=== Records to use ===

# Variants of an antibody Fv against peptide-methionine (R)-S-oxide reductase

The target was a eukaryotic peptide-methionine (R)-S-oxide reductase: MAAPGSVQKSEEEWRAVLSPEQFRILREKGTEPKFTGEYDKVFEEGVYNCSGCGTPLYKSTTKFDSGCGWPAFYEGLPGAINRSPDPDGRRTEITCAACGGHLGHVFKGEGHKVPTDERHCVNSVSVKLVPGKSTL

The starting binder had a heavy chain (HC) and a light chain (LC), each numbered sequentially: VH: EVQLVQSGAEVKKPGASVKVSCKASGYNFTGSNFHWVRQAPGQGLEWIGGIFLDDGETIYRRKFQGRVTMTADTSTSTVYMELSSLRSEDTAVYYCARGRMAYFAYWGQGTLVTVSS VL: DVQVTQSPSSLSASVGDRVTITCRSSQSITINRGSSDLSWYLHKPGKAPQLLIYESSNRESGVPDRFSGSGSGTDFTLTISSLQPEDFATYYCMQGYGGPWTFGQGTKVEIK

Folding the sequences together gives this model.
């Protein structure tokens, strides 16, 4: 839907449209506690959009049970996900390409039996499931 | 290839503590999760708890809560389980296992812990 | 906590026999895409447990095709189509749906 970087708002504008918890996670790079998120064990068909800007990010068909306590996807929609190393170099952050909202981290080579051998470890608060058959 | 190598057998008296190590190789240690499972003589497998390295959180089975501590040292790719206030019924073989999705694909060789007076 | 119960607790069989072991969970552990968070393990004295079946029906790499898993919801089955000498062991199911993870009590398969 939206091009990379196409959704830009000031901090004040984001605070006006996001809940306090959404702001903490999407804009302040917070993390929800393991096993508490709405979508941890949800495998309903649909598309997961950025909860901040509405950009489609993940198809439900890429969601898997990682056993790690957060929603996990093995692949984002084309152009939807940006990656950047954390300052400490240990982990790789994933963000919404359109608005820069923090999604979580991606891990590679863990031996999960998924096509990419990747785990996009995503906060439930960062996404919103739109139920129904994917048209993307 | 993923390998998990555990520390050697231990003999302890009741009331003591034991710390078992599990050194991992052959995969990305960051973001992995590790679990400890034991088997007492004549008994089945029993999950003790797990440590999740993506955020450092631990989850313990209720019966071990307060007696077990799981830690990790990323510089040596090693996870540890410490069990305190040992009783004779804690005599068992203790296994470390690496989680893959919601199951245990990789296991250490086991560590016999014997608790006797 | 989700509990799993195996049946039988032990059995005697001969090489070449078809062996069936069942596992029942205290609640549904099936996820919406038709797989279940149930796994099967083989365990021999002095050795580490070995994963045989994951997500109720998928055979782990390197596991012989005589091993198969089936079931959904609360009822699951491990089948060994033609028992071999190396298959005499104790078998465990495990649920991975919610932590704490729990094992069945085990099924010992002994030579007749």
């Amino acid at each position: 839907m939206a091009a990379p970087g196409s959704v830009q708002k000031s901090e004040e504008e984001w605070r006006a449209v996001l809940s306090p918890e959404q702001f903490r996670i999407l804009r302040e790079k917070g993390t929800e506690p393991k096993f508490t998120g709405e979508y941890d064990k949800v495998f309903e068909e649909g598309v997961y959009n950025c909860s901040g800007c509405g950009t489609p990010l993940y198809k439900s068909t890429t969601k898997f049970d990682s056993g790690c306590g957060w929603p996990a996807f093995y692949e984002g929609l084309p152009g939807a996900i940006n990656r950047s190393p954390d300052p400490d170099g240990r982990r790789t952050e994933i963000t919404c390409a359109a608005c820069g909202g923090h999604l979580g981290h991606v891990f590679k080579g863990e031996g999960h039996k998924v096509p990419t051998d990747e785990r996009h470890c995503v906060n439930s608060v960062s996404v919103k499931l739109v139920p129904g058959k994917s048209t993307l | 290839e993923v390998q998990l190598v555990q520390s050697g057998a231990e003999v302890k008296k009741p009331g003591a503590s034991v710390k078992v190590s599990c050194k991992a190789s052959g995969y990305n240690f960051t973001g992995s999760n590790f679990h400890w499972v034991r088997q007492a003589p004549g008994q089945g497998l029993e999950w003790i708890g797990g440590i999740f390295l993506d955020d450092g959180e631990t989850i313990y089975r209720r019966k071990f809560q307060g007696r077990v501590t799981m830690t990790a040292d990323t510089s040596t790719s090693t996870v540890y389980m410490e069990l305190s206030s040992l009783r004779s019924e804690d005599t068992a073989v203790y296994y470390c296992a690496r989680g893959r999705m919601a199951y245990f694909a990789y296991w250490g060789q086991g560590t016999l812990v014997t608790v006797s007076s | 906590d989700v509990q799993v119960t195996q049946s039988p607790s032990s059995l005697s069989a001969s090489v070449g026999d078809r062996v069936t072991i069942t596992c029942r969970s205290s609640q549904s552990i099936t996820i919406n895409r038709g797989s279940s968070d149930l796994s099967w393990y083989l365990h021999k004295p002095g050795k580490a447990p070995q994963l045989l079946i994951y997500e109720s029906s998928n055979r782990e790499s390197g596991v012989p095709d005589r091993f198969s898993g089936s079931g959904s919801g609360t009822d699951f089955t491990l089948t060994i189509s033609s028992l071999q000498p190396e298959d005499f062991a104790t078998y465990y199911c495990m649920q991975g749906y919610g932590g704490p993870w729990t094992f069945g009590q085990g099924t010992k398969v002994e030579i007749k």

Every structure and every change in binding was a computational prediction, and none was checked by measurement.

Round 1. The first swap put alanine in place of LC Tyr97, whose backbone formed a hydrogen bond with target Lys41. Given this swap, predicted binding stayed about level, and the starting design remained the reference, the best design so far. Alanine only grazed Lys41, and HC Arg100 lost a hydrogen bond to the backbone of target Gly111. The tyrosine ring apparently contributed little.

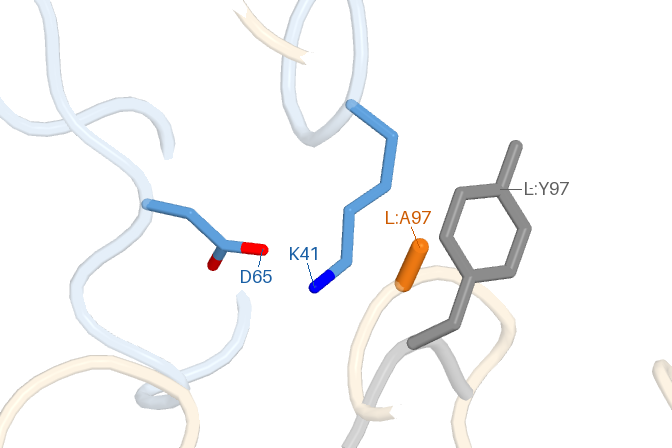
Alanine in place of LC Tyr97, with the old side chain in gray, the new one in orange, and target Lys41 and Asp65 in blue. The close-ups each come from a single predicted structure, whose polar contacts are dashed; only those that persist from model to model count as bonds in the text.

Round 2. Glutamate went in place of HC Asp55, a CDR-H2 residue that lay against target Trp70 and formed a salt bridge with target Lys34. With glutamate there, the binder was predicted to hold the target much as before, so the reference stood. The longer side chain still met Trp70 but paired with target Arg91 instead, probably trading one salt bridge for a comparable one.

===

Task instructions ::
Skipping any images, write out all the data exactly.

Answer box ::
# Variants of an antibody Fv against peptide-methionine (R)-S-oxide reductase

The target was a eukaryotic peptide-methionine (R)-S-oxide reductase: MAAPGSVQKSEEEWRAVLSPEQFRILREKGTEPKFTGEYDKVFEEGVYNCSGCGTPLYKSTTKFDSGCGWPAFYEGLPGAINRSPDPDGRRTEITCAACGGHLGHVFKGEGHKVPTDERHCVNSVSVKLVPGKSTL

The starting binder had a heavy chain (HC) and a light chain (LC), each numbered sequentially: VH: EVQLVQSGAEVKKPGASVKVSCKASGYNFTGSNFHWVRQAPGQGLEWIGGIFLDDGETIYRRKFQGRVTMTADTSTSTVYMELSSLRSEDTAVYYCARGRMAYFAYWGQGTLVTVSS VL: DVQVTQSPSSLSASVGDRVTITCRSSQSITINRGSSDLSWYLHKPGKAPQLLIYESSNRESGVPDRFSGSGSGTDFTLTISSLQPEDFATYYCMQGYGGPWTFGQGTKVEIK

Folding the sequences together gives this model.
């Protein structure tokens, strides 16, 4: 839907449209506690959009049970996900390409039996499931 | 290839503590999760708890809560389980296992812990 | 906590026999895409447990095709189509749906 970087708002504008918890996670790079998120064990068909800007990010068909306590996807929609190393170099952050909202981290080579051998470890608060058959 | 190598057998008296190590190789240690499972003589497998390295959180089975501590040292790719206030019924073989999705694909060789007076 | 119960607790069989072991969970552990968070393990004295079946029906790499898993919801089955000498062991199911993870009590398969 939206091009990379196409959704830009000031901090004040984001605070006006996001809940306090959404702001903490999407804009302040917070993390929800393991096993508490709405979508941890949800495998309903649909598309997961950025909860901040509405950009489609993940198809439900890429969601898997990682056993790690957060929603996990093995692949984002084309152009939807940006990656950047954390300052400490240990982990790789994933963000919404359109608005820069923090999604979580991606891990590679863990031996999960998924096509990419990747785990996009995503906060439930960062996404919103739109139920129904994917048209993307 | 993923390998998990555990520390050697231990003999302890009741009331003591034991710390078992599990050194991992052959995969990305960051973001992995590790679990400890034991088997007492004549008994089945029993999950003790797990440590999740993506955020450092631990989850313990209720019966071990307060007696077990799981830690990790990323510089040596090693996870540890410490069990305190040992009783004779804690005599068992203790296994470390690496989680893959919601199951245990990789296991250490086991560590016999014997608790006797 | 989700509990799993195996049946039988032990059995005697001969090489070449078809062996069936069942596992029942205290609640549904099936996820919406038709797989279940149930796994099967083989365990021999002095050795580490070995994963045989994951997500109720998928055979782990390197596991012989005589091993198969089936079931959904609360009822699951491990089948060994033609028992071999190396298959005499104790078998465990495990649920991975919610932590704490729990094992069945085990099924010992002994030579007749």
């Amino acid at each position: 839907m939206a091009a990379p970087g196409s959704v830009q708002k000031s901090e004040e504008e984001w605070r006006a449209v996001l809940s306090p918890e959404q702001f903490r996670i999407l804009r302040e790079k917070g993390t929800e506690p393991k096993f508490t998120g709405e979508y941890d064990k949800v495998f309903e068909e649909g598309v997961y959009n950025c909860s901040g800007c509405g950009t489609p990010l993940y198809k439900s068909t890429t969601k898997f049970d990682s056993g790690c306590g957060w929603p996990a996807f093995y692949e984002g929609l084309p152009g939807a996900i940006n990656r950047s190393p954390d300052p400490d170099g240990r982990r790789t952050e994933i963000t919404c390409a359109a608005c820069g909202g923090h999604l979580g981290h991606v891990f590679k080579g863990e031996g999960h039996k998924v096509p990419t051998d990747e785990r996009h470890c995503v906060n439930s608060v960062s996404v919103k499931l739109v139920p129904g058959k994917s048209t993307l | 290839e993923v390998q998990l190598v555990q520390s050697g057998a231990e003999v302890k008296k009741p009331g003591a503590s034991v710390k078992v190590s599990c050194k991992a190789s052959g995969y990305n240690f960051t973001g992995s999760n590790f679990h400890w499972v034991r088997q007492a003589p004549g008994q089945g497998l029993e999950w003790i708890g797990g440590i999740f390295l993506d955020d450092g959180e631990t989850i313990y089975r209720r019966k071990f809560q307060g007696r077990v501590t799981m830690t990790a040292d990323t510089s040596t790719s090693t996870v540890y389980m410490e069990l305190s206030s040992l009783r004779s019924e804690d005599t068992a073989v203790y296994y470390c296992a690496r989680g893959r999705m919601a199951y245990f694909a990789y296991w250490g060789q086991g560590t016999l812990v014997t608790v006797s007076s | 906590d989700v509990q799993v119960t195996q049946s039988p607790s032990s059995l005697s069989a001969s090489v070449g026999d078809r062996v069936t072991i069942t596992c029942r969970s205290s609640q549904s552990i099936t996820i919406n895409r038709g797989s279940s968070d149930l796994s099967w393990y083989l365990h021999k004295p002095g050795k580490a447990p070995q994963l045989l079946i994951y997500e109720s029906s998928n055979r782990e790499s390197g596991v012989p095709d005589r091993f198969s898993g089936s079931g959904s919801g609360t009822d699951f089955t491990l089948t060994i189509s033609s028992l071999q000498p190396e298959d005499f062991a104790t078998y465990y199911c495990m649920q991975g749906y919610g932590g704490p993870w729990t094992f069945g009590q085990g099924t010992k398969v002994e030579i007749k």

Every structure and every change in binding was a computational prediction, and none was checked by measurement.

Round 1. The first swap put alanine in place of LC Tyr97, whose backbone formed a hydrogen bond with target Lys41. Given this swap, predicted binding stayed about level, and the starting design remained the reference, the best design so far. Alanine only grazed Lys41, and HC Arg100 lost a hydrogen bond to the backbone of target Gly111. The tyrosine ring apparently contributed little.

Alanine in place of LC Tyr97, with the old side chain in gray, the new one in orange, and target Lys41 and Asp65 in blue. The close-ups each come from a single predicted structure, whose polar contacts are dashed; only those that persist from model to model count as bonds in the text.

Round 2. Glutamate went in place of HC Asp55, a CDR-H2 residue that lay against target Trp70 and formed a salt bridge with target Lys34. With glutamate there, the binder was predicted to hold the target much as before, so the reference stood. The longer side chain still met Trp70 but paired with target Arg91 instead, probably trading one salt bridge for a comparable one.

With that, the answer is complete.